| WHAT THE TASK REQUIRES |
Which lines of the records below contain the word "family"? Show each one.

--- DATA TO EXAMINE ---

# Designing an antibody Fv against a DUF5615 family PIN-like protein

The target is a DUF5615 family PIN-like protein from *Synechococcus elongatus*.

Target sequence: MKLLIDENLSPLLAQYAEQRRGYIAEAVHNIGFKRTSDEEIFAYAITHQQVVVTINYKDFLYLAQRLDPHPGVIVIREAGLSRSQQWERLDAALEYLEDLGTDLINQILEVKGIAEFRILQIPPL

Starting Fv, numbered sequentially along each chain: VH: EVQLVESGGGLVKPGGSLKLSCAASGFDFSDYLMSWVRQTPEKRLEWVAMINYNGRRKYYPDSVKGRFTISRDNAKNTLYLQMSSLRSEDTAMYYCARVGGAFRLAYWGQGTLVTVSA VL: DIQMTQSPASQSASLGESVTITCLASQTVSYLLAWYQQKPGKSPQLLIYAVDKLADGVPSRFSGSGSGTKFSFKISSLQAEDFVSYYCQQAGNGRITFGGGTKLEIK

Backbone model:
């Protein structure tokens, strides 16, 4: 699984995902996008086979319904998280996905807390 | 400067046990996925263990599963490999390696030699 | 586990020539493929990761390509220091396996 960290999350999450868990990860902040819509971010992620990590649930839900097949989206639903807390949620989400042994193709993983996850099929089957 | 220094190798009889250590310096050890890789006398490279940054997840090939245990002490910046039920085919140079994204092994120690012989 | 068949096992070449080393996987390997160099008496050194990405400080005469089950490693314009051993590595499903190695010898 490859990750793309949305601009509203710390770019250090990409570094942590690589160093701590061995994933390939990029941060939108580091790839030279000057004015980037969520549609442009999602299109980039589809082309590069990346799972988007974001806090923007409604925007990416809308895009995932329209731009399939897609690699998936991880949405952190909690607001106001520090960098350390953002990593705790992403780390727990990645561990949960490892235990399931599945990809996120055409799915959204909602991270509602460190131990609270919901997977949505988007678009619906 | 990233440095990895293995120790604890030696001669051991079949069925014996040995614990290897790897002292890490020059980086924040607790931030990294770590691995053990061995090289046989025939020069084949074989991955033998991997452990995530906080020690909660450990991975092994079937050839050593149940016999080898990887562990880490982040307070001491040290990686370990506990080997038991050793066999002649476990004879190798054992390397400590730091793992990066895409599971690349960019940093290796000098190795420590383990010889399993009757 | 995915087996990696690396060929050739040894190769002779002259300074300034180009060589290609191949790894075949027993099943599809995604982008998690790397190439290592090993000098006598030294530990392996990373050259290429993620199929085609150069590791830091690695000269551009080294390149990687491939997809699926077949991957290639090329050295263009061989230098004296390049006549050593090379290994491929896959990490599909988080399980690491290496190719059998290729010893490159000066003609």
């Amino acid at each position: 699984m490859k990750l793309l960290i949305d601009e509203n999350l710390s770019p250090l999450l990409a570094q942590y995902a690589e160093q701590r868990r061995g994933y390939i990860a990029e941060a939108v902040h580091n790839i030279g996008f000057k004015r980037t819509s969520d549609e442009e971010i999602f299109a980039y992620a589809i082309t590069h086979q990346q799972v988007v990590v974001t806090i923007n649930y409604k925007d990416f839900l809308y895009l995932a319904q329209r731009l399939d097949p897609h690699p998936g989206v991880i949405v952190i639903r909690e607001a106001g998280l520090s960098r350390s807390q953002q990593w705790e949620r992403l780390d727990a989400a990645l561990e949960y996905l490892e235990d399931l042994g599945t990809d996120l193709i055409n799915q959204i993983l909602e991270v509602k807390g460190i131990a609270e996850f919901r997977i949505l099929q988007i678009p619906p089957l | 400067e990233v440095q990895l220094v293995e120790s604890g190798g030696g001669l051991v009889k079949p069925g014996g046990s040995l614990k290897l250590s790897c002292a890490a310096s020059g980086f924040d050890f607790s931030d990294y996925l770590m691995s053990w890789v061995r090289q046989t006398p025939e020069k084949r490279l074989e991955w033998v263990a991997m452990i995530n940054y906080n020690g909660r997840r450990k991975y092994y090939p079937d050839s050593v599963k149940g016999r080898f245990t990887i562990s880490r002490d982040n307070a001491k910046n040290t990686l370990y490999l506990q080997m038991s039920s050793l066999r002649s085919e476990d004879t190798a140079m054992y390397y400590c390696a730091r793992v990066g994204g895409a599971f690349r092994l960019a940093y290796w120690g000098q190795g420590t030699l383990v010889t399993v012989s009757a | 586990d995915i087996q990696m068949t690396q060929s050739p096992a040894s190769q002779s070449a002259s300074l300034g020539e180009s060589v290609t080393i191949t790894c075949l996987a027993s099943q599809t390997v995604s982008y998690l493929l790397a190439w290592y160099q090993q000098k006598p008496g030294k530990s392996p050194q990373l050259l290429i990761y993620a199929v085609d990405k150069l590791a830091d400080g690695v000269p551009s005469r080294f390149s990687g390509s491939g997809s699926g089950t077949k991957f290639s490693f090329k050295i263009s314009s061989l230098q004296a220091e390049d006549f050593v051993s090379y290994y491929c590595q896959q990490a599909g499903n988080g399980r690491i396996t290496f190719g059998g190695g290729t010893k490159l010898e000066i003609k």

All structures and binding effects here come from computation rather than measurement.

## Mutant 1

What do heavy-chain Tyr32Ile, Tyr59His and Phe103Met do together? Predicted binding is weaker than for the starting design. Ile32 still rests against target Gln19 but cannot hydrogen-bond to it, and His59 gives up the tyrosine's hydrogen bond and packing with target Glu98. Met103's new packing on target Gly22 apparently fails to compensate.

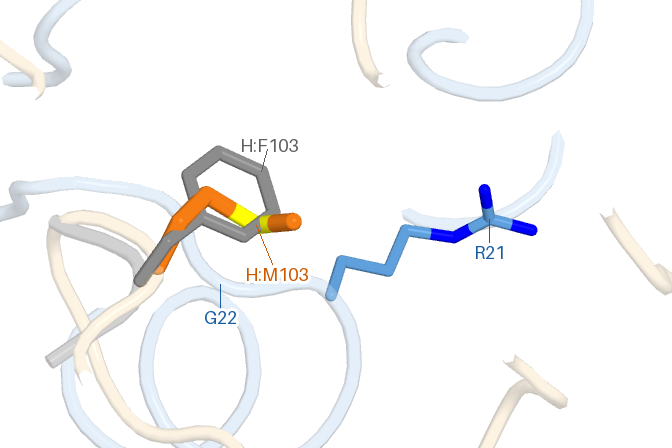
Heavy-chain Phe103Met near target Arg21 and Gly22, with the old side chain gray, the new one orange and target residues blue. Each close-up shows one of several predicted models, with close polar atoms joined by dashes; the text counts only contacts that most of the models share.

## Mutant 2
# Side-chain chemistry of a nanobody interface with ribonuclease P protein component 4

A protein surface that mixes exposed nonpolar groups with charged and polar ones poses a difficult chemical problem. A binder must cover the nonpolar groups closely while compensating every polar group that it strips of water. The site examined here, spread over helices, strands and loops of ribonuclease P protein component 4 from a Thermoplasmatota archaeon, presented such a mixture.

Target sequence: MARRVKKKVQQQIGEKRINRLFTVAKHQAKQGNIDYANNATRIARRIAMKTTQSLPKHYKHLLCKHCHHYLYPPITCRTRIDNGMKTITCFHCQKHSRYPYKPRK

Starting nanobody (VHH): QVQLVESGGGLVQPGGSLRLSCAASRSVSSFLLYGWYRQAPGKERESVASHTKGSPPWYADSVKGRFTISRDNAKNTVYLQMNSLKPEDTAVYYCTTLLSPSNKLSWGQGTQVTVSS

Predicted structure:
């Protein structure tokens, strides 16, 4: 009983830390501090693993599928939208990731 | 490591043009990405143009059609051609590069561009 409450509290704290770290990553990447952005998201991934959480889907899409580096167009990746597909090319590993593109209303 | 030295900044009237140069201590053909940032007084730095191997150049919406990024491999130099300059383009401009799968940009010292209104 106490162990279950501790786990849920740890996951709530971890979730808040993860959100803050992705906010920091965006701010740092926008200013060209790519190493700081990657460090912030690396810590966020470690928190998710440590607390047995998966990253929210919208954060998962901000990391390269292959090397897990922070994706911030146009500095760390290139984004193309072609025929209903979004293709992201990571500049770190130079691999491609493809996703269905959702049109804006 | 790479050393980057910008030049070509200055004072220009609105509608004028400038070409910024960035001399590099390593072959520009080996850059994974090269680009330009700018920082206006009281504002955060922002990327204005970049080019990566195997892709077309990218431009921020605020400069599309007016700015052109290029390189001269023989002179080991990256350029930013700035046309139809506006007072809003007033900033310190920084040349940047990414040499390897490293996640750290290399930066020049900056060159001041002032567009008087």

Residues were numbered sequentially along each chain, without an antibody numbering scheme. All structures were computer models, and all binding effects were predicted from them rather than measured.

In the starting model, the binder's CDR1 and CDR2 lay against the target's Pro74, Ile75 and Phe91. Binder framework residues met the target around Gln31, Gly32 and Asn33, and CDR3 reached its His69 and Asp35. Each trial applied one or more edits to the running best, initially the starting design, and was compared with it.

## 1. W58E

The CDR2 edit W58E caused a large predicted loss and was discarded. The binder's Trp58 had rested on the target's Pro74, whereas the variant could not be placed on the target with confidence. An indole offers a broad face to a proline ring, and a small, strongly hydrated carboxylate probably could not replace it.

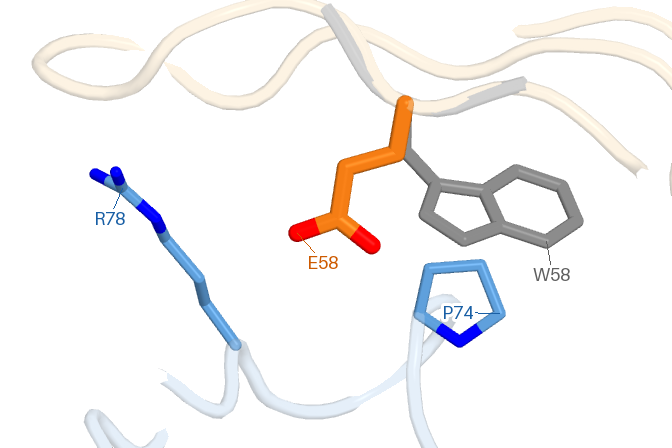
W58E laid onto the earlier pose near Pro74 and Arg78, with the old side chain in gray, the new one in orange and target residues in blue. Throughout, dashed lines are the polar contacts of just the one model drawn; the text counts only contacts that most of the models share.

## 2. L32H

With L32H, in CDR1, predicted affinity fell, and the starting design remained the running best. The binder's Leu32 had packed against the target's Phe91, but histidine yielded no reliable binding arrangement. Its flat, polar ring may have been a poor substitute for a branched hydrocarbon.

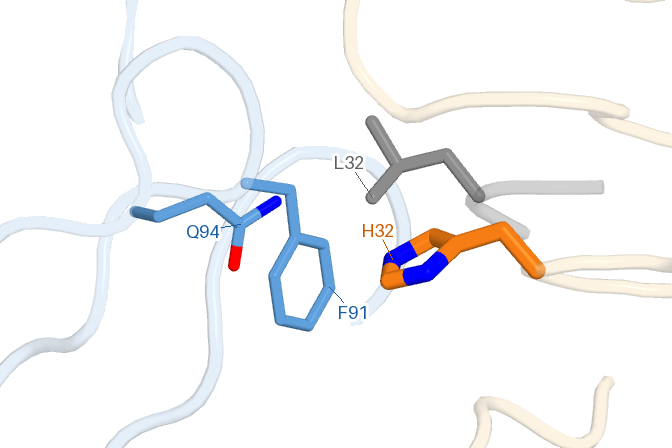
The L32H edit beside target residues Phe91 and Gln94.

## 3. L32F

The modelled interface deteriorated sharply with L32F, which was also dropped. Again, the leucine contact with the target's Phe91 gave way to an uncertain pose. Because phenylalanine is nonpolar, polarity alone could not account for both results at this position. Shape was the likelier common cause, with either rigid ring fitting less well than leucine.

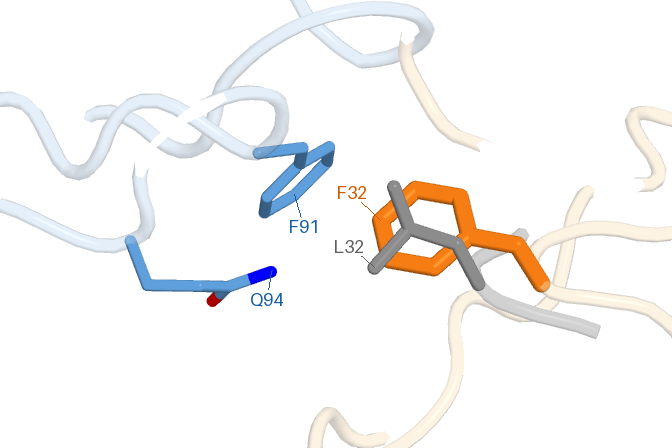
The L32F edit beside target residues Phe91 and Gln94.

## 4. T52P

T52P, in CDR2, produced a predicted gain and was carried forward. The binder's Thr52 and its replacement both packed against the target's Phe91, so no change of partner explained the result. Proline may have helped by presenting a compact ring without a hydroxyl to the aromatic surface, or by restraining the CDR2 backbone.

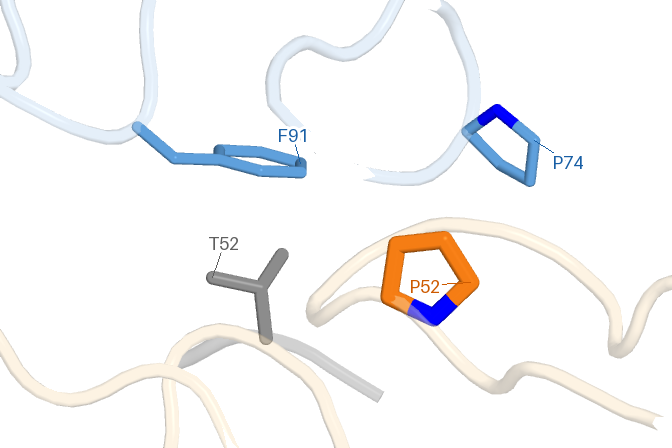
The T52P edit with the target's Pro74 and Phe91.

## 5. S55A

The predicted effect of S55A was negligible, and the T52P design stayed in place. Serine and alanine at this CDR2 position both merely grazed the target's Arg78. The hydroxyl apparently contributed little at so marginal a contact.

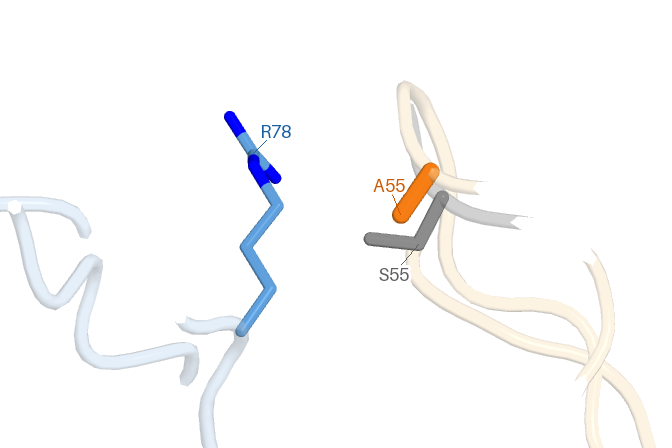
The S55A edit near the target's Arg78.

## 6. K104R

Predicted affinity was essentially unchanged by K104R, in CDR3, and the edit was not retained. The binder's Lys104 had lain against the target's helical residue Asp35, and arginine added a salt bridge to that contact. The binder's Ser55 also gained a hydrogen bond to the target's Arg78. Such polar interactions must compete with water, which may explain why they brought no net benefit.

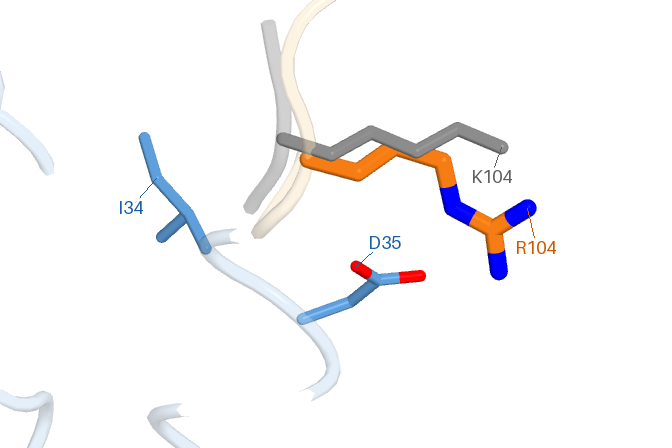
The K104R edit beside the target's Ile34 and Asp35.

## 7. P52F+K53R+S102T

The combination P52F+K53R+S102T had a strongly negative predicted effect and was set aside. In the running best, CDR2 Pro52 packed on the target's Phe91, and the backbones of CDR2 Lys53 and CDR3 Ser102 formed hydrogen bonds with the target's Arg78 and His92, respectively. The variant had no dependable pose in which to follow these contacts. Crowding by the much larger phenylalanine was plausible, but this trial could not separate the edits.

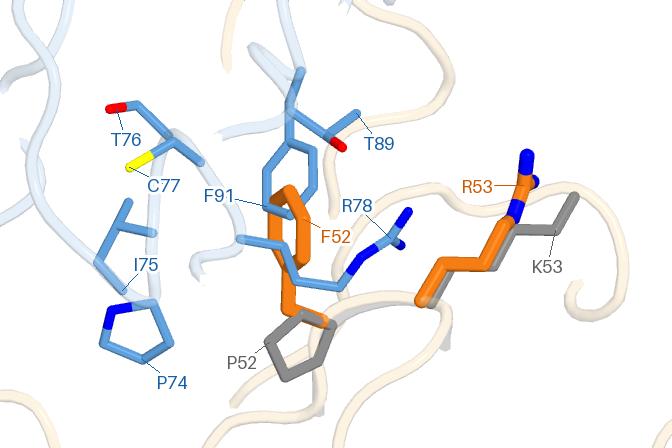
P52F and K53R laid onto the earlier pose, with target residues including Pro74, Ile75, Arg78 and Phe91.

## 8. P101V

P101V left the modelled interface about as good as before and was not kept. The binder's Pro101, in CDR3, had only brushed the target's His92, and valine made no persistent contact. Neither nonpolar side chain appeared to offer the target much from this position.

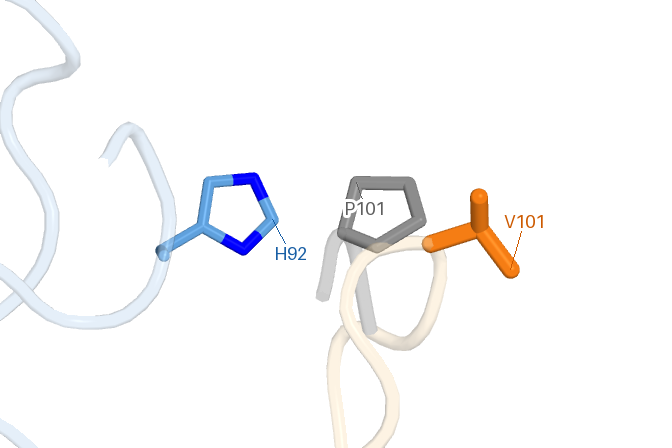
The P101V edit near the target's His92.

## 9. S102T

---

| TASK RESULT |
# Designing an antibody Fv against a DUF5615 family PIN-like protein
The target is a DUF5615 family PIN-like protein from *Synechococcus elongatus*.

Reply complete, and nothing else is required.